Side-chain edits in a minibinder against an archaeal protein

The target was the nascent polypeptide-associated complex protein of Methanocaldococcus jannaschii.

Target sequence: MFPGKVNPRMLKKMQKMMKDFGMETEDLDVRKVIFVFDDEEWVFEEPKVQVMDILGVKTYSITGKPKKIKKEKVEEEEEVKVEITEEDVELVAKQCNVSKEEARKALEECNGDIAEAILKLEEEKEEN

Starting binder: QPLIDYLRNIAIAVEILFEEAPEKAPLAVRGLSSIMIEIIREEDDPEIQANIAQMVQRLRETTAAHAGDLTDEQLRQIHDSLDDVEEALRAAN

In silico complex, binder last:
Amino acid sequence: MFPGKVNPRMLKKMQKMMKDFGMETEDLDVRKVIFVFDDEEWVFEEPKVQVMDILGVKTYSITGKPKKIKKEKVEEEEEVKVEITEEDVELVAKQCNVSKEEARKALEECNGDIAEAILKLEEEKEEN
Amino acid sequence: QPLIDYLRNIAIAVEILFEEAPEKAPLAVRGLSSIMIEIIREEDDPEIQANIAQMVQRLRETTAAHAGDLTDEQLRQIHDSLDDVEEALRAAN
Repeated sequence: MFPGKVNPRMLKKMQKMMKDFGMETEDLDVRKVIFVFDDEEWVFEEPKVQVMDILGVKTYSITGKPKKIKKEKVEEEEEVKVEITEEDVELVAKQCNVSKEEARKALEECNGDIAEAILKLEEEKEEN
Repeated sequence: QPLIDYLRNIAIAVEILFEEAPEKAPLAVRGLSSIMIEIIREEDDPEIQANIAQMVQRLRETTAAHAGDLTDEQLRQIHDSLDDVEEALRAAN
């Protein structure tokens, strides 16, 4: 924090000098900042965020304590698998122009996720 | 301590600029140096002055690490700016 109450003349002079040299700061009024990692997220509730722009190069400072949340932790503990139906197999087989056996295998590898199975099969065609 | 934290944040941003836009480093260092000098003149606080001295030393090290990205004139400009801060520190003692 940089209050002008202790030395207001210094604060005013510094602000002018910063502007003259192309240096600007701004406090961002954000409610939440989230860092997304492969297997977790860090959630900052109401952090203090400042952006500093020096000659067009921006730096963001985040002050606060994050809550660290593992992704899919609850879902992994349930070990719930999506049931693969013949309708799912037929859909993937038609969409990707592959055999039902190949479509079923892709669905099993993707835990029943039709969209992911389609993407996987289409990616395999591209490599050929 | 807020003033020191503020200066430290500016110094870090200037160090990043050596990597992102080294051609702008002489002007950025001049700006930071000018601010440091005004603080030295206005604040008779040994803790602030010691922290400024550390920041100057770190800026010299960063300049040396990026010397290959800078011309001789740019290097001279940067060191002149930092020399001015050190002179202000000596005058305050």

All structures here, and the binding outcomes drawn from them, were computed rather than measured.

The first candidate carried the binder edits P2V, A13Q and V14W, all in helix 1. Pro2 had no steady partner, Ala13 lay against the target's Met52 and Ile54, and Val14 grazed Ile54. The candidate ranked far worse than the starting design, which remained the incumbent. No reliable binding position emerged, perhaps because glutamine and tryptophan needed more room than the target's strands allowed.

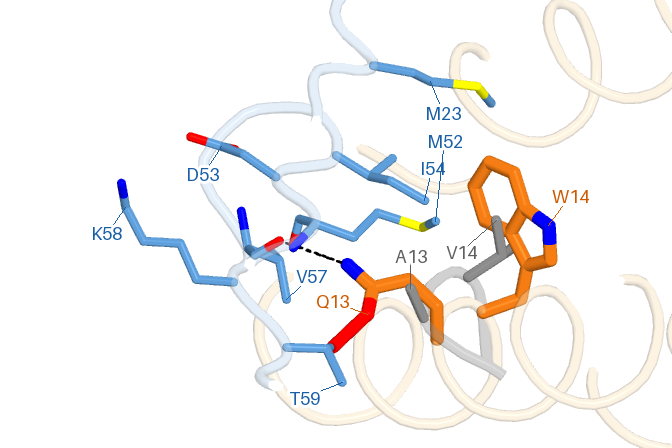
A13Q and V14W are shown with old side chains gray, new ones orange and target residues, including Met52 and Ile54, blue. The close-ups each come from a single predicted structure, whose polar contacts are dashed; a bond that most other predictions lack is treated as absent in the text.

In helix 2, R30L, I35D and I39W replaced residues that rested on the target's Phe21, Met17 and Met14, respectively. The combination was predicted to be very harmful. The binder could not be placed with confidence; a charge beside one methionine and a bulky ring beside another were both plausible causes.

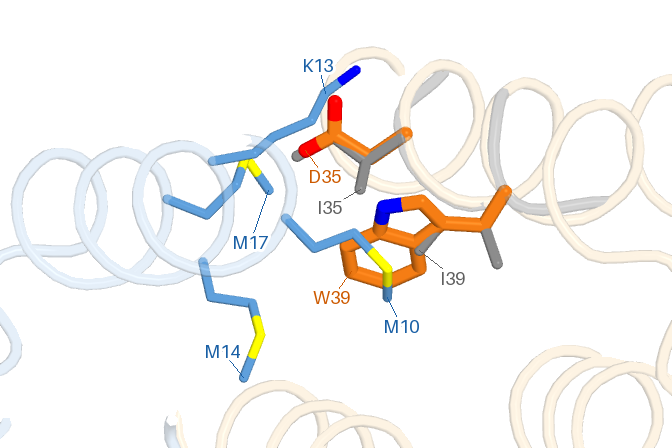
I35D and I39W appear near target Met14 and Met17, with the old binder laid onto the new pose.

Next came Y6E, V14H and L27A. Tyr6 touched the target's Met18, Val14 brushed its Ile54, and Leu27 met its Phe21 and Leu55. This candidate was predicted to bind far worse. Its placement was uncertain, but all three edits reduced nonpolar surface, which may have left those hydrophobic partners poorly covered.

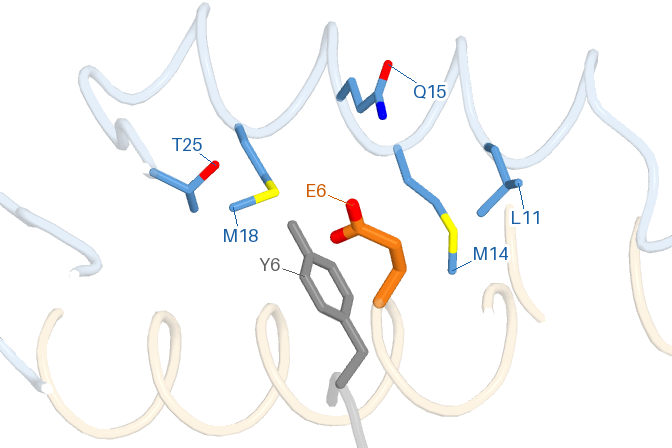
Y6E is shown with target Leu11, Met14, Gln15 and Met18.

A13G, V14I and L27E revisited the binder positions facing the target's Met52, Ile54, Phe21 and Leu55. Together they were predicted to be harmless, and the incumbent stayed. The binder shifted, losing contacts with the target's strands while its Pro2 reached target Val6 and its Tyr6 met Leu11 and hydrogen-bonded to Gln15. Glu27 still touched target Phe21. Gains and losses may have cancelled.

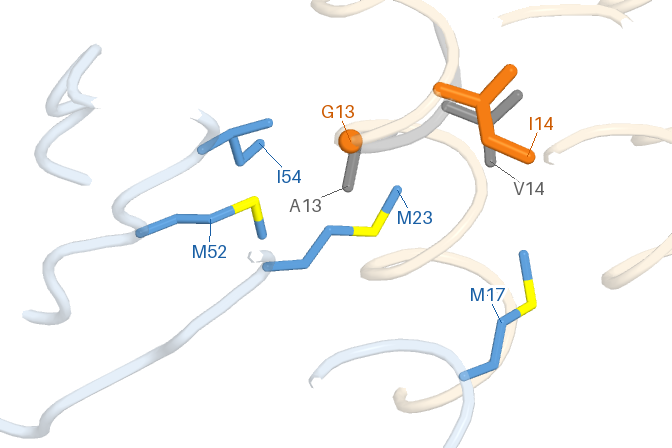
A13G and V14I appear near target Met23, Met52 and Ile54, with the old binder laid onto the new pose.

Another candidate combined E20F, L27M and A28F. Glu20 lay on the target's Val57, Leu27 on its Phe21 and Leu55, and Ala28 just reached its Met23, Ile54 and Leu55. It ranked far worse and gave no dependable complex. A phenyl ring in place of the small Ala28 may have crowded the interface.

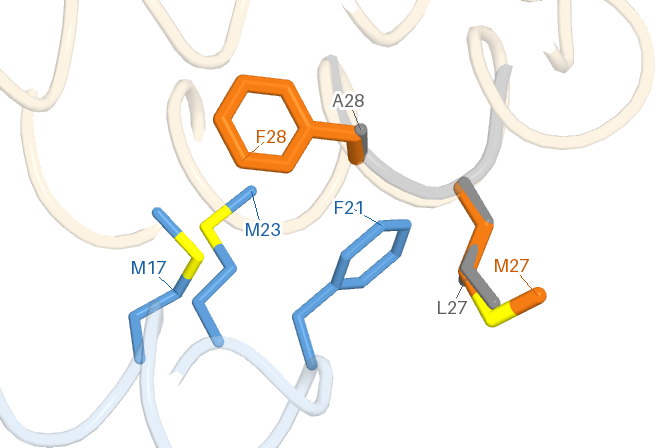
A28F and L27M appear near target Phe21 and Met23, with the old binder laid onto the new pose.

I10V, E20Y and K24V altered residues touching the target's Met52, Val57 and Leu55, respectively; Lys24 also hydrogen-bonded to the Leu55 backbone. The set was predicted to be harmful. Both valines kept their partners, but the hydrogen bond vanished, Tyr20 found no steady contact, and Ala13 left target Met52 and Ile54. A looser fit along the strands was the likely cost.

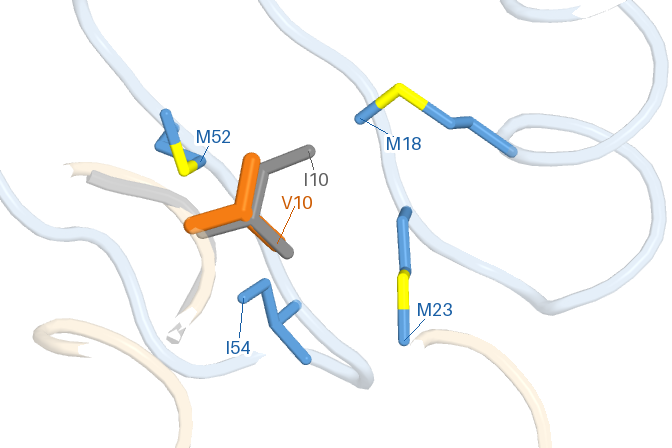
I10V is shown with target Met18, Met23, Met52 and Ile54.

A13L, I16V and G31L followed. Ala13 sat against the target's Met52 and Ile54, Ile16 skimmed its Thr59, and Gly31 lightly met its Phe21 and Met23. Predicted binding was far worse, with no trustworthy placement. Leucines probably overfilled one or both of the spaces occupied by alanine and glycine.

WHAT TO DO> Take the lines above from the one containing "Y6E is shown" down to the one containing "A13G, V14I and", and transcribe them exactly, both ends included.

SOLUTION TO THE PROBLEM>
Y6E is shown with target Leu11, Met14, Gln15 and Met18.

A13G, V14I and L27E revisited the binder positions facing the target's Met52, Ile54, Phe21 and Leu55. Together they were predicted to be harmless, and the incumbent stayed. The binder shifted, losing contacts with the target's strands while its Pro2 reached target Val6 and its Tyr6 met Leu11 and hydrogen-bonded to Gln15. Glu27 still touched target Phe21. Gains and losses may have cancelled.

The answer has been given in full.